Dès 1889, Bakst, alors âgé de 23 ans, est introduit dans la société aristocratique de la Russie impériale. L’un de ses premiers élèves et mécènes, le comte Dimitri Benckendorff, le présente au grand duc Vladimir Alexandrovitch, président de l’Académie impériale des Beaux-Arts et frère du Tsar Alexandre III. Plus tard, Bakst monte des spectacles à Saint-Pétersbourg pour le Tsar Nicolas II et son épouse.

En France, à partir de 1909, Bakst fréquente Robert de Montesquiou, l’arbitre des élégances parisiennes, qui compose des poèmes sur lui. Il devient un familier des salons du Faubourg Saint-Germain où se retrouvent la comtesse Greffulhe, Misia Sert ou la marquise Casati. Il décore l’intérieur de celles qui deviennent ses principales commanditaires et, à l’occasion, les dessine et les peint. Son art du portrait, parfois alimentaire, panache toujours réalisme et stylisation.

À la même époque, le travail de Bakst pour la scène influence des couturiers comme Paul Poiret, tandis que d’autres créateurs de mode font directement appel à lui. Ainsi, donne-t-il à Jeanne Paquin une collection intitulée « Fantaisies sur le costume moderne ». Bakst se fait encore « théoricien » lorsque les journaux, comme Vogue, lui demandent son avis sur les tendances de la mode féminine. Il imagine enfin, à l’usage de la marquise Casati, des tenues excentriques ou spectaculaires pour des bals à thème, et pour Misia Sert, des modèles de chapeaux pour la vie ordinaire.          

Influence et postérité

Dès les années 1910, le style Bakst fait école à Paris, Londres, Monte-Carlo ou New York. Comme l’écrit Jean Cocteau : « Le triomphe de Léon Bakst vint balayer nos scènes et substituer à la poussière grise une poussière nouvelle, poussière d’or et de vives couleurs. »

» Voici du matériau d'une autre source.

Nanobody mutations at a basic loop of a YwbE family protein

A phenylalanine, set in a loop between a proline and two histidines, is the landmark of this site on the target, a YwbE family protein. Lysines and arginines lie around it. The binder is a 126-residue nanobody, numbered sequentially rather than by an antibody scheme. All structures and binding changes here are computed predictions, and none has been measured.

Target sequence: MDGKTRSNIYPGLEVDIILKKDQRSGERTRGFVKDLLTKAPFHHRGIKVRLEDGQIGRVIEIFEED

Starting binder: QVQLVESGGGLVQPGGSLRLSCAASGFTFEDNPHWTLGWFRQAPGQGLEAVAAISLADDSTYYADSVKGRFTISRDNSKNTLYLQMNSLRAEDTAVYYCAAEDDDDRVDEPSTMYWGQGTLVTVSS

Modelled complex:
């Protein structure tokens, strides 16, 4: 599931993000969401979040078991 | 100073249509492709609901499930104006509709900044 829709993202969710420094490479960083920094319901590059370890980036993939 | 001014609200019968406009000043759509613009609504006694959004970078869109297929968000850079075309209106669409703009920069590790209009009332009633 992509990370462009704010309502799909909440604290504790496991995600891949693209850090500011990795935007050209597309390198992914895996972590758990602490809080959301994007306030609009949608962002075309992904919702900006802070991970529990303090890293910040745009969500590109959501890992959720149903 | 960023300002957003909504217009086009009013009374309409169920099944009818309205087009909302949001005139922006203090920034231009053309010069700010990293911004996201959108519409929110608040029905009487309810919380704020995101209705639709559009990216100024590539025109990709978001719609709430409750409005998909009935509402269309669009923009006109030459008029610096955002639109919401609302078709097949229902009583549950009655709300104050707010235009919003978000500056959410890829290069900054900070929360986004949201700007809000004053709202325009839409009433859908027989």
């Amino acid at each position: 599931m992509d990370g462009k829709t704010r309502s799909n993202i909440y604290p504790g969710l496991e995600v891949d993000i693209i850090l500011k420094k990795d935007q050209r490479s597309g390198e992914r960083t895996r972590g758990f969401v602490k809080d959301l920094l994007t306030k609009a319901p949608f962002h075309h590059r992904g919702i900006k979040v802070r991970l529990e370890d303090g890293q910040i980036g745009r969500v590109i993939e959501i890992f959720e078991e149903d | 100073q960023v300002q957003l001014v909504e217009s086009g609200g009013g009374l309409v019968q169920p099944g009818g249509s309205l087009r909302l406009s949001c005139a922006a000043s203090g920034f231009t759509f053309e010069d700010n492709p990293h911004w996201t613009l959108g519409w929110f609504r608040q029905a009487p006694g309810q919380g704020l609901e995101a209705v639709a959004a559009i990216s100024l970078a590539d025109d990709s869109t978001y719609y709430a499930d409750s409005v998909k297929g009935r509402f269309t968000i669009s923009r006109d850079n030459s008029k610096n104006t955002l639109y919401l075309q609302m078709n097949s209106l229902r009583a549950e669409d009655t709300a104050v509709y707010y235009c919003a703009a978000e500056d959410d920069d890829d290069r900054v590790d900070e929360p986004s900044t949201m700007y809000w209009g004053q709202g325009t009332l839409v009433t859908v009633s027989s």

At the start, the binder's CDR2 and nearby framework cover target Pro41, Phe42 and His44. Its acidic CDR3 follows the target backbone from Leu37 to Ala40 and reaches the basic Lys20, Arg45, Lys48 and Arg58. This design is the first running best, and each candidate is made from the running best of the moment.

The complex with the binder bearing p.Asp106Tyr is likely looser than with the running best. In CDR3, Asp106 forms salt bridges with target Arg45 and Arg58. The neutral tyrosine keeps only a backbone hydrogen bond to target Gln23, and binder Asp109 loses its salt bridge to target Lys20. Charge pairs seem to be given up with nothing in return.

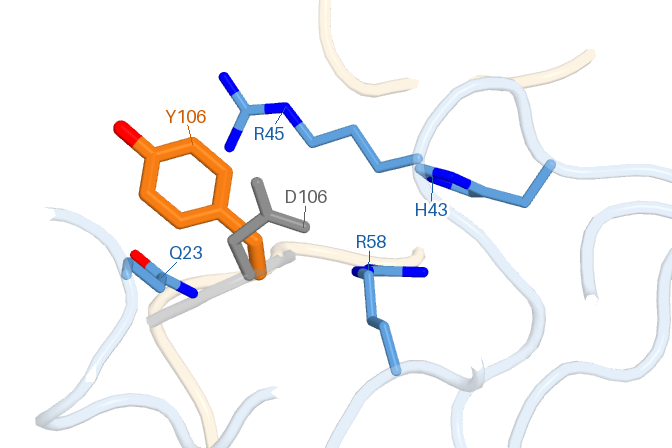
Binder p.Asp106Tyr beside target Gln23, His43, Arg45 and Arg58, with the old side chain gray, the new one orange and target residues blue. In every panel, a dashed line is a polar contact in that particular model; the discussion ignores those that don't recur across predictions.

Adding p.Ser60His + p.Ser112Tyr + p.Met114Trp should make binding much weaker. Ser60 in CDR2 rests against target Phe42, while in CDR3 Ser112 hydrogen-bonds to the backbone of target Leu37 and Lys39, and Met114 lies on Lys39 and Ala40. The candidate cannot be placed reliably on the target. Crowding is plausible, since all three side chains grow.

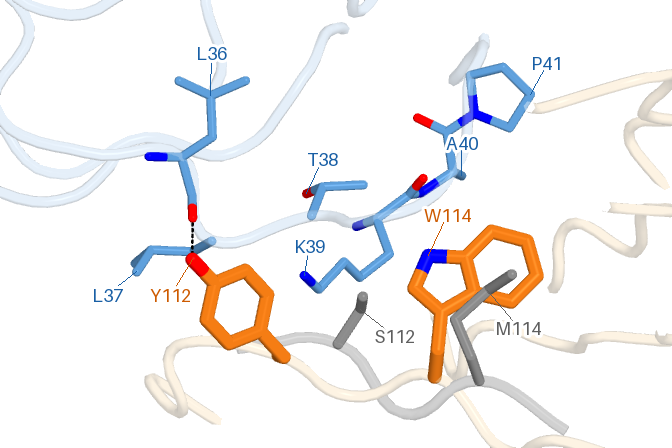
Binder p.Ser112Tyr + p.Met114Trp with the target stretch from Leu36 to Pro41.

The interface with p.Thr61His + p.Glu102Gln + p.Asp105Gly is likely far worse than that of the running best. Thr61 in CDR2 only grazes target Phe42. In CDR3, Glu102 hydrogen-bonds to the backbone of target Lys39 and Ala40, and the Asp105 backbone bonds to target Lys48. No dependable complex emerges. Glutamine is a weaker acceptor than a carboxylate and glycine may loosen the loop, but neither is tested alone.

Bakst est imité, parfois jusqu’à la parodie, par George Barbier, Joseph Pinchon, Maxime Dethomas et Jean-Gabriel Domergue qui travaillent dans son sillage, à l’Odéon, à l’Apollo ou à l’Opéra. L’artiste ne manque pas de s’en plaindre amèrement dans sa correspondance.

Par ailleurs, Bakst a un atelier et des élèves auxquels il apprend, comme le rapporte son disciple Marc Chagall, la nécessité de ne pas le copier et d’être d’abord eux-mêmes. Parmi eux, le metteur en scène et décorateur André Barsacq, et André Bakst, son fils, qui a travaillé pour le théâtre et le cinéma.

L’influence de Bakst se fait encore sentir dans le milieu de la haute couture et continue, jusqu’à nos jours, à inspirer les artistes les plus divers : Yves Saint Laurent, mais aussi Christian Lacroix, John Galliano pour Dior ou Karl Lagerfeld pour Chloé, lui ont rendu hommage à travers leurs créations.

Pour avoir lui-même puisé au plus près de sources archaïques qu’il a su s’approprier, le génie de Bakst a saisi, à travers des œuvres éphémères, non pas la mode, mais l’indémodable.